Fifth, despite the statements, the codes are far from being integral at their disposal. The codes are discriminatory and restrictive. Virtual keep all agricultural and domestic workers out of reach of their implementation. Stores and states establishments remain out of the reach of the codes, leaving aside a fixed body of workers in offices, retailers and other commercial employment areas. The codes address the change of night for women’s work, but do not address sexual harassment and ubiquitous violence that takes place in the workplace.

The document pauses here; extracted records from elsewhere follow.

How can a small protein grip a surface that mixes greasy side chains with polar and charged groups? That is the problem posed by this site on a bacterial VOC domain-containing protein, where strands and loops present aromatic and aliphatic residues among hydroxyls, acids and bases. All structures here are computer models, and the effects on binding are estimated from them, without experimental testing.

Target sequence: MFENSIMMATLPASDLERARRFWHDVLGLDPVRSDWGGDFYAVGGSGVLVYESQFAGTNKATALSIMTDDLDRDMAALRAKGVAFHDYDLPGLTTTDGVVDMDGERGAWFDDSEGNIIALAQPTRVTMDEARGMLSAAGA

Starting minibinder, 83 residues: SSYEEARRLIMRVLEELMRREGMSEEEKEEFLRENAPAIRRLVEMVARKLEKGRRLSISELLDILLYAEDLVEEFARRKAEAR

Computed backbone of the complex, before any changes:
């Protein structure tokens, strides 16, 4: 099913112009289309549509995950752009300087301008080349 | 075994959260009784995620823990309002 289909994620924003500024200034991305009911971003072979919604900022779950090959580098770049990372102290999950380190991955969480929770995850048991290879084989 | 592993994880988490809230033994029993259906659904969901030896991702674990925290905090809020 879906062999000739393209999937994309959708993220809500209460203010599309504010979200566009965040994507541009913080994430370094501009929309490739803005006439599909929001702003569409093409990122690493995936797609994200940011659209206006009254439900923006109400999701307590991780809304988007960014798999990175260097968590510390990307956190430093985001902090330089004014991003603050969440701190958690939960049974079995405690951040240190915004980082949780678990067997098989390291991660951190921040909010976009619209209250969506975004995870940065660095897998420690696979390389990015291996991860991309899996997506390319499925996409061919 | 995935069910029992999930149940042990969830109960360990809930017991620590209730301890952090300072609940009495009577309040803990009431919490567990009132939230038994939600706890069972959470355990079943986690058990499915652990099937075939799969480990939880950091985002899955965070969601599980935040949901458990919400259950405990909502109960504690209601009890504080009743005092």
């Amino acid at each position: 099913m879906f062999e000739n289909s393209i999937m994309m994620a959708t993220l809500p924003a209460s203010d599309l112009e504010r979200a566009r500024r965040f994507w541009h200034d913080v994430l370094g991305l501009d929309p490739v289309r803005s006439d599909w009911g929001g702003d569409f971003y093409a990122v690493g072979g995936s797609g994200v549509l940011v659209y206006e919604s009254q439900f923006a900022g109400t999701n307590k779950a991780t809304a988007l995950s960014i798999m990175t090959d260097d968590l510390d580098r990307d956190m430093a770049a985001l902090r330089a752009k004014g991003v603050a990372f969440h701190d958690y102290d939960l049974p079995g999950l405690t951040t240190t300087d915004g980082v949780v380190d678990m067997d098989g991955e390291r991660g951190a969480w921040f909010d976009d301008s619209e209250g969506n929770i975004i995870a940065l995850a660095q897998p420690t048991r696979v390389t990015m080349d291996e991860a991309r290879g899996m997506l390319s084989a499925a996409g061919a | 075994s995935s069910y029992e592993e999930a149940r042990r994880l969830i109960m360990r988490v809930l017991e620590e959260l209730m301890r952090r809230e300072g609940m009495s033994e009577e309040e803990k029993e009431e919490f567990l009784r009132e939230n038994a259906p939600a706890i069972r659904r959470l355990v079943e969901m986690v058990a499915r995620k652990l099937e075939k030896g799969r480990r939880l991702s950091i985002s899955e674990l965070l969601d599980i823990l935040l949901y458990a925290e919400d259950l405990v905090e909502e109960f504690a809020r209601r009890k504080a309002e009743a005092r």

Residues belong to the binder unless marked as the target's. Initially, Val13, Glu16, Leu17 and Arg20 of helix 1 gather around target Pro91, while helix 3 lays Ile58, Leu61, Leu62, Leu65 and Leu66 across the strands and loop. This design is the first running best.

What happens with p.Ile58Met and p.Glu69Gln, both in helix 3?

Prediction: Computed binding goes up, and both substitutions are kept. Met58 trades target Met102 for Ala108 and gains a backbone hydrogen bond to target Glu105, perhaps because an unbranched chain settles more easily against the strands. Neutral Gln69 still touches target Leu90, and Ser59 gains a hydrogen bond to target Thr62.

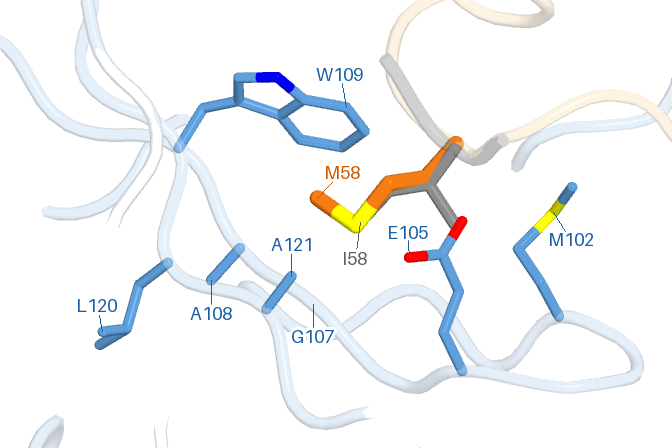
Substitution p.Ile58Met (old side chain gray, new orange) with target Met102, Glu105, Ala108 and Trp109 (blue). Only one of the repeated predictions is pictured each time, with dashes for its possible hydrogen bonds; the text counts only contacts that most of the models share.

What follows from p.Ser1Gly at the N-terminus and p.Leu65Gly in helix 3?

In particular, sexual harassment is still left in the POSH law. It has no connection with the codes. The violations have not separated the legislation in the codes. Therefore, thesis violations will continue beyond the Remit of the application machinery of the Labor Law. This will contribute to persistent and growing harassment and violence against women. These violations of tombs will not be addressed as a violation of labor rights. Therefore, women’s harassment goes to an active mechanism to ‘disciplinary’ and ‘control’ in the workplace. In addition, the alarm is the law of non -inclusion of the Child Labor Law (prohibition and regulation), 1986 that, through a recent amendment under the current government, legitimized the use of children who are members of the “family” establishments.

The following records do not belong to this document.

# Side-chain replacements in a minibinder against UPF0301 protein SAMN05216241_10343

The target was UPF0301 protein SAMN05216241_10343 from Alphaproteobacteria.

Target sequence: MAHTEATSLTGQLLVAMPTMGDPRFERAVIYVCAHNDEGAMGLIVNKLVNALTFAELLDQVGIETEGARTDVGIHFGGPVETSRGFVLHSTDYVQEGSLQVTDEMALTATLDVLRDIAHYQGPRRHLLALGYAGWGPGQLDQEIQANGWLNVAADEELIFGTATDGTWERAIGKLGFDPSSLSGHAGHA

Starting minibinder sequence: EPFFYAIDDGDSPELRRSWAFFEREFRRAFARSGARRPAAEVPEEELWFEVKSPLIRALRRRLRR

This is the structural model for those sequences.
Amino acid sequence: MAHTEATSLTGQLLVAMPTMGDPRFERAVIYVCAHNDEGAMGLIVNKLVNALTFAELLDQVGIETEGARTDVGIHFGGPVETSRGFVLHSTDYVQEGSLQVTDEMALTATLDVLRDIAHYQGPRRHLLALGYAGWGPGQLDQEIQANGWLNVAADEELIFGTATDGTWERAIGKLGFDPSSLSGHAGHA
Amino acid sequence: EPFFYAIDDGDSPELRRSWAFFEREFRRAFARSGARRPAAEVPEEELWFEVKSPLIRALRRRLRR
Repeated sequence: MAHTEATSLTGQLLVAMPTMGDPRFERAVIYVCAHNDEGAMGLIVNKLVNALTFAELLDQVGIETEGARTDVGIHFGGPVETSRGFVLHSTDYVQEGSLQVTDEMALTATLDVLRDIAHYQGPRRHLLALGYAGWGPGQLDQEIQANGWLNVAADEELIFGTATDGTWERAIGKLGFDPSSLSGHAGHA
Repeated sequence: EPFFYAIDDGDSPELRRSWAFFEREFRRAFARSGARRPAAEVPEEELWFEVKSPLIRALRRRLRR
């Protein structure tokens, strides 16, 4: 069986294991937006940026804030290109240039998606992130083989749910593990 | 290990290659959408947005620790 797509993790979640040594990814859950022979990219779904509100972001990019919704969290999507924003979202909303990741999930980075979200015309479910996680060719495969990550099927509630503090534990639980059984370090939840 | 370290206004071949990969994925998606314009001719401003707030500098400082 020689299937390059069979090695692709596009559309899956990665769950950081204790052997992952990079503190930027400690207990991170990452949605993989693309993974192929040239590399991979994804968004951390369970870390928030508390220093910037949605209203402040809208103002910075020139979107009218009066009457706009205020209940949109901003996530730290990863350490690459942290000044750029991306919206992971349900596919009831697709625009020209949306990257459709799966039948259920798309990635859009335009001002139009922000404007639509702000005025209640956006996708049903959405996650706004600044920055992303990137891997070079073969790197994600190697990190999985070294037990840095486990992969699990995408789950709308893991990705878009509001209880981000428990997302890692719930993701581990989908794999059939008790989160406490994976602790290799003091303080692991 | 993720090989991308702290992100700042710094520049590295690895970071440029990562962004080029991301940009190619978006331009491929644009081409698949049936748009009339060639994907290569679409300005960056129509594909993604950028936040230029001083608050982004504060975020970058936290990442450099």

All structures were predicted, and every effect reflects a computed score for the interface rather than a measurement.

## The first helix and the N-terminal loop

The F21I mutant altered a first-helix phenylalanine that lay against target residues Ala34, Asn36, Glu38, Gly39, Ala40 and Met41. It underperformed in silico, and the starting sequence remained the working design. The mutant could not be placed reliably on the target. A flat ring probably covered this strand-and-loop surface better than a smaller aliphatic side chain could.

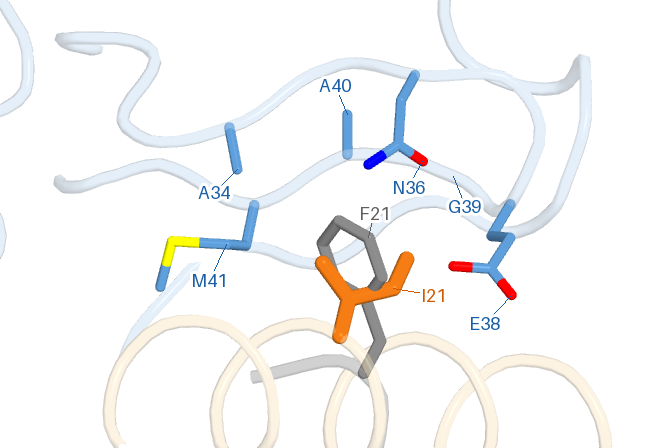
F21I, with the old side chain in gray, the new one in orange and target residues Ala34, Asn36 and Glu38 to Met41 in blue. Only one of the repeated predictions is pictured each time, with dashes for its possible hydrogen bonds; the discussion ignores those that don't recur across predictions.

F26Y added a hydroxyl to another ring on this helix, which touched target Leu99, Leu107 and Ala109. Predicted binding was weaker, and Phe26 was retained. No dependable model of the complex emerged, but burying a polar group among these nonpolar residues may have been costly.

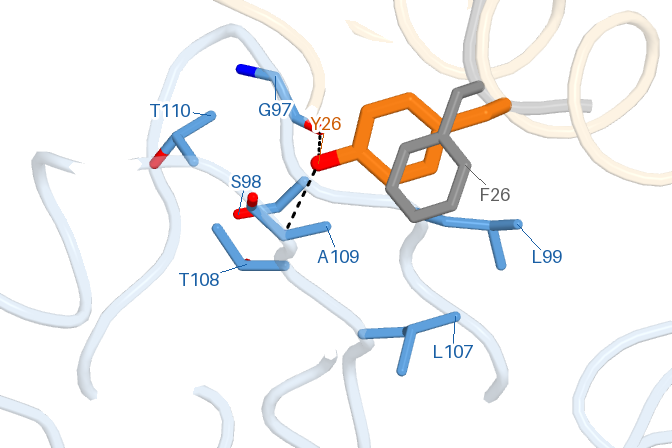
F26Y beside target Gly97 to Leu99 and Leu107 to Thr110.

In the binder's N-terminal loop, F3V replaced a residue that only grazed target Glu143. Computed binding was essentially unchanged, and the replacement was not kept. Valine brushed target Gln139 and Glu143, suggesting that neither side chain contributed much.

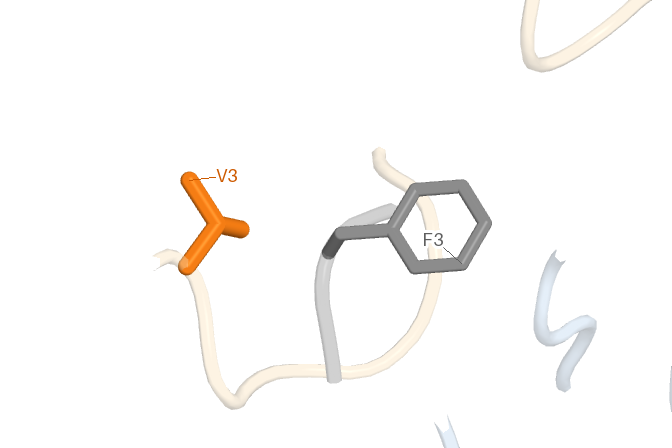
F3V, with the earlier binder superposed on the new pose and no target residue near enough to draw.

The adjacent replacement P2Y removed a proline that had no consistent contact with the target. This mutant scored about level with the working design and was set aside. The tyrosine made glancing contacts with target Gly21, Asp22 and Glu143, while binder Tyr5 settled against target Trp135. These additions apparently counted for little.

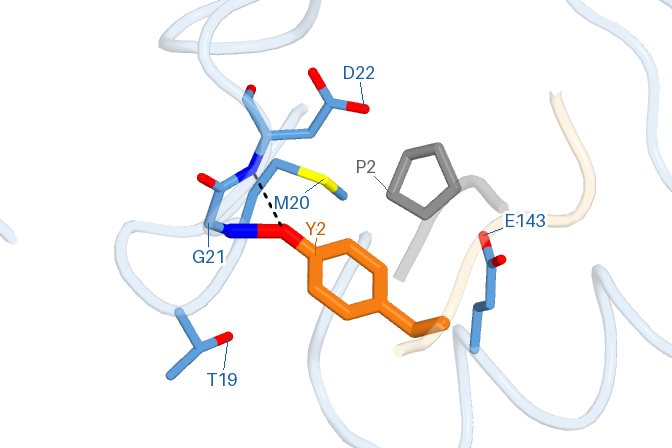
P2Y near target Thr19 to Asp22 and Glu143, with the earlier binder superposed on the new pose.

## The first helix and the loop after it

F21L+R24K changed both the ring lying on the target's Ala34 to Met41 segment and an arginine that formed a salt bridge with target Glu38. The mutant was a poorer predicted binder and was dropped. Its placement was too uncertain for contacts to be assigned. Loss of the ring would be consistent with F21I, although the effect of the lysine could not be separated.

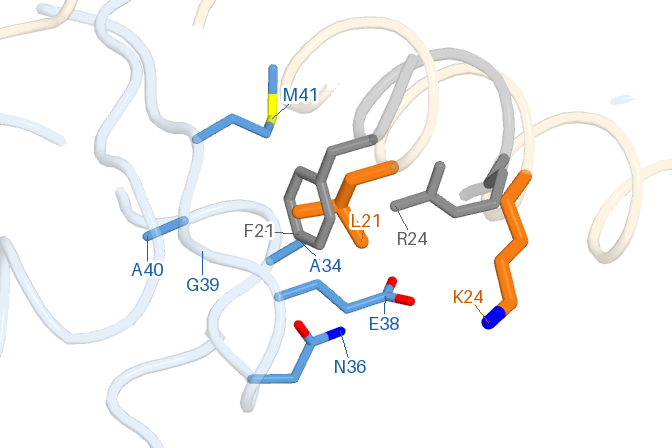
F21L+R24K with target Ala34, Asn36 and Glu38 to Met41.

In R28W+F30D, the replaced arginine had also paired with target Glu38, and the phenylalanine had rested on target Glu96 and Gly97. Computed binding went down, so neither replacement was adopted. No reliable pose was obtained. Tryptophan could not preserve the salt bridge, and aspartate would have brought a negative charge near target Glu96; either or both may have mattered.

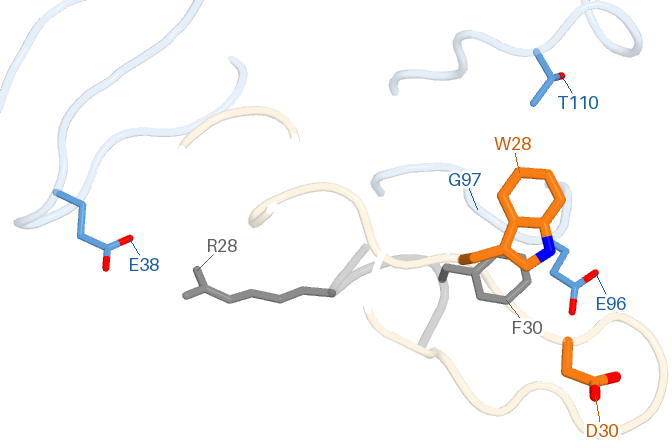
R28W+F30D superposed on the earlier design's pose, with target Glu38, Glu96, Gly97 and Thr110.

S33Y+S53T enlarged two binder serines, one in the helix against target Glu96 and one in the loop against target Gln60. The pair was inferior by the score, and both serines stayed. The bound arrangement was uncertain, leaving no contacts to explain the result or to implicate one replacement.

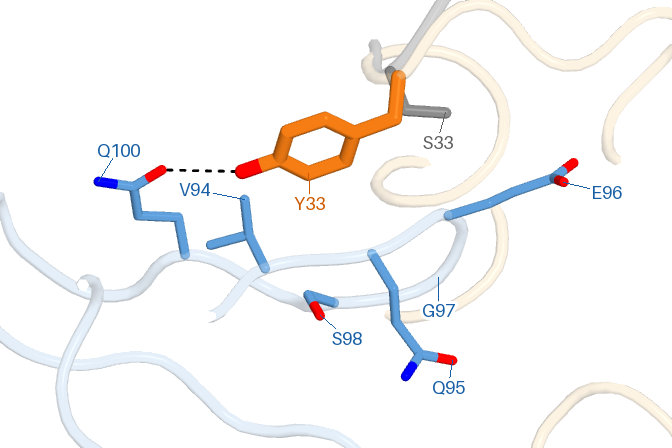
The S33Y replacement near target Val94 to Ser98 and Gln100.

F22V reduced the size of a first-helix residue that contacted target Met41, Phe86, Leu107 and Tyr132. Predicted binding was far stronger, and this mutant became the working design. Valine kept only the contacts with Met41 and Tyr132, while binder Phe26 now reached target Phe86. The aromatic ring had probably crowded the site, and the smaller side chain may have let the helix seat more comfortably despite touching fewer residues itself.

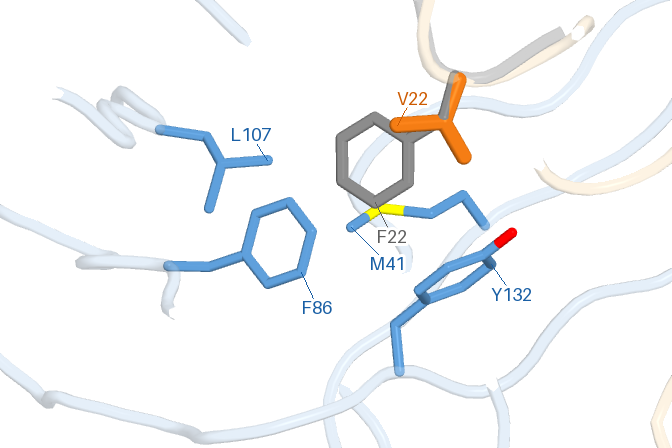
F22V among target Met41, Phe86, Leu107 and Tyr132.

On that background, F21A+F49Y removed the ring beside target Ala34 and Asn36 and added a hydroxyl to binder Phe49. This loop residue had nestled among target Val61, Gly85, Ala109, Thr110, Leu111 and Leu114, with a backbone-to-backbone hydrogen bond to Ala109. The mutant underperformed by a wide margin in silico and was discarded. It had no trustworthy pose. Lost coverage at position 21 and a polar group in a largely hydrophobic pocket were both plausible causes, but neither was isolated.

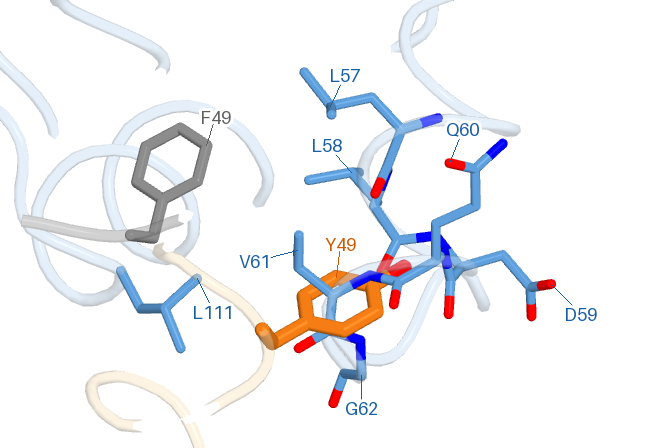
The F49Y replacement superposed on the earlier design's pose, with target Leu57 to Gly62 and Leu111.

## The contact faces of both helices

Sixth, the codes violate the acceptable international labor standards, as agreed by the Member States of the International Labor Organization. Of course, it could be said that many of these conventions have not ratified the legs by the previous governments. However, what the current violations symbolize is marked. The codes violate the ILO convention No. 1 in working hours. This Convention was adopted in the Founding Convention of the ILO in 1919 and ratified by the colonial government of India in 1921. The young Indian Indian ratified the ILO Convention of 1949 No. 81 on Labor Inspection. If the labor inspection system was in Jirones ten years ago, today it is completely demobilized. Tripartitas consultations (government employers unions) are now a thing of the past, although an advisory machinery is implemented in pre-industusive India. Similarly, we have ratified the 1978 ILO convention. 144 In tripartite consultation, but there are no consultations with the unions in a decade and certainly not in the codes.

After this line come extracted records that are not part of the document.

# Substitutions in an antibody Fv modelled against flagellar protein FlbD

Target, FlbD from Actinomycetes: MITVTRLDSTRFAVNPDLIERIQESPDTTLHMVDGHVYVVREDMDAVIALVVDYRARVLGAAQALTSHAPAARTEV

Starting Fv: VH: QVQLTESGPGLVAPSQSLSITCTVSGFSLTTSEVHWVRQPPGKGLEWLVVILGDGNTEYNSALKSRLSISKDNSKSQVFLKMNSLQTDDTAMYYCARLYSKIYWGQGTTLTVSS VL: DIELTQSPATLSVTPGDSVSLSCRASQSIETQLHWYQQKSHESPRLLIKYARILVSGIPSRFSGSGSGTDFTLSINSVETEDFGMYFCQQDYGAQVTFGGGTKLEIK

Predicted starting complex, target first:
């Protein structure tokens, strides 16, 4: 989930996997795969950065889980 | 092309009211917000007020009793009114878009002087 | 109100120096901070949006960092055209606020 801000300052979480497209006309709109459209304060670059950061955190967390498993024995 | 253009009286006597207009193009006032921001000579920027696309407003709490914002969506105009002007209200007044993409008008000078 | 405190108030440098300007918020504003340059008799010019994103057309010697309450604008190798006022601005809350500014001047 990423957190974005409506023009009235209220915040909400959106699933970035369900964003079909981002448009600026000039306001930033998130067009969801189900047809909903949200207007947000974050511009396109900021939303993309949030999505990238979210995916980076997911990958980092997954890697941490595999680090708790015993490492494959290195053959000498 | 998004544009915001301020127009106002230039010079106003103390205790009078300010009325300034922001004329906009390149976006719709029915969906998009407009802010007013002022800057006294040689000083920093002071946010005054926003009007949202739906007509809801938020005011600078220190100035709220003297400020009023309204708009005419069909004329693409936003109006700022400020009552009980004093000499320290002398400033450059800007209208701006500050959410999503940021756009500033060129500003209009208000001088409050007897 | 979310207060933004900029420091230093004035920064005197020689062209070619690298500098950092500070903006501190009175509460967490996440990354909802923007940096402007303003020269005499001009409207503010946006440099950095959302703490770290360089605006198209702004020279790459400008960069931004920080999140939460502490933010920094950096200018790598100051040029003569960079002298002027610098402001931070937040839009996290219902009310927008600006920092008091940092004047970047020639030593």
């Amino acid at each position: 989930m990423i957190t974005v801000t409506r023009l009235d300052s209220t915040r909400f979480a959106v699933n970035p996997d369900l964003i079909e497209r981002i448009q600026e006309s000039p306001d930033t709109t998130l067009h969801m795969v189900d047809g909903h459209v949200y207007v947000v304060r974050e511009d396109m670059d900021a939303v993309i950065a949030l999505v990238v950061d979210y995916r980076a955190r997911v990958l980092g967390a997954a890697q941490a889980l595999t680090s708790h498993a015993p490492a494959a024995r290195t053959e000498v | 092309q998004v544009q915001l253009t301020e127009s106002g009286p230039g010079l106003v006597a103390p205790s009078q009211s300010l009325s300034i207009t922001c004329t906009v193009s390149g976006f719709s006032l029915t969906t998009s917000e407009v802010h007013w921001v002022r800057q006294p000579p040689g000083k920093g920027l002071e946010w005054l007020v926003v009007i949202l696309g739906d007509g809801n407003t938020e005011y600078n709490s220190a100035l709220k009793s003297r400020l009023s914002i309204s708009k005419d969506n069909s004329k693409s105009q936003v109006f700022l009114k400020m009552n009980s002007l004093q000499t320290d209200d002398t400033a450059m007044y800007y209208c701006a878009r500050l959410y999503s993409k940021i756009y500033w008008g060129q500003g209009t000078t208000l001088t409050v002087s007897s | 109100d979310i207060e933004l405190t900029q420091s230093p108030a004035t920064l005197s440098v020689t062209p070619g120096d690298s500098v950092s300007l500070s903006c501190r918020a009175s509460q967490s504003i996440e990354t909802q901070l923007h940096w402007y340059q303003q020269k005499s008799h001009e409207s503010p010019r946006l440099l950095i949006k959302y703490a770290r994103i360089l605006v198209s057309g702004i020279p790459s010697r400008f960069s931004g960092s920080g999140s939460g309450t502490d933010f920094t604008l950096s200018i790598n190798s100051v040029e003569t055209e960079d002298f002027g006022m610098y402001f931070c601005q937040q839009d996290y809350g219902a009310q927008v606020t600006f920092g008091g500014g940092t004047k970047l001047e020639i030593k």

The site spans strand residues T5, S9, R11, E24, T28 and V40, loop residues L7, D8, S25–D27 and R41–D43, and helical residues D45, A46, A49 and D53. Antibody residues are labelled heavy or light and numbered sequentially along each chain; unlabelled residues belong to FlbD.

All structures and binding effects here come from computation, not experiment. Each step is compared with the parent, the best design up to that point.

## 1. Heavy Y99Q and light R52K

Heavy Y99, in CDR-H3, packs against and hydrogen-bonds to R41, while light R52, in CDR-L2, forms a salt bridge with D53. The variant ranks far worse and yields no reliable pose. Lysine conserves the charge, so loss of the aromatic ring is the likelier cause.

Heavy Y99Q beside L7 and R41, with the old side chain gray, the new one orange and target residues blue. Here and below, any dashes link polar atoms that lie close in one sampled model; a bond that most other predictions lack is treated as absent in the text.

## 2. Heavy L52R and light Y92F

And finally, the framework of creating an environment of ‘ease of doing business’ has meant the elimination of punitive measures against employers for violation of the law. All this has been done in the name of ‘dismissal business’. According to the existing minimum wage law of 1948, the default of minimum wages is a punishable criminal offense with imprisonment. The lack of payment of wages is widely accepted as by the Supreme Court as such. Under the codes, this crime can now be resolved with a monetary fine. Labor codes, in effect, provide employers with a license to practice forced labor. This is just the tip of the iceberg.

Speaking realistically, for most workers in the country, codes are already a living reality, whether legislet is in force. It cannot be denied that existing laws have not brought relief to the many. The task of challenging codes, reverence them and gain strong rights in the workplace and must continue to be the task of workers through their unions.

As we advance to address our task, we must, learning both from our history and from experience worldwide, recognize that the rights we gain are significant and nouns only if they are not universal in their reach and do not wash without work and have no work or work. There lies our challenge.

(Gautam Modly is the general secretary of the new trade union initiative. Courtesy: the brochure, an independent platform for the avant -garde, progressive, legal and political opinion, founded by Indira Jaising and Anand Grover).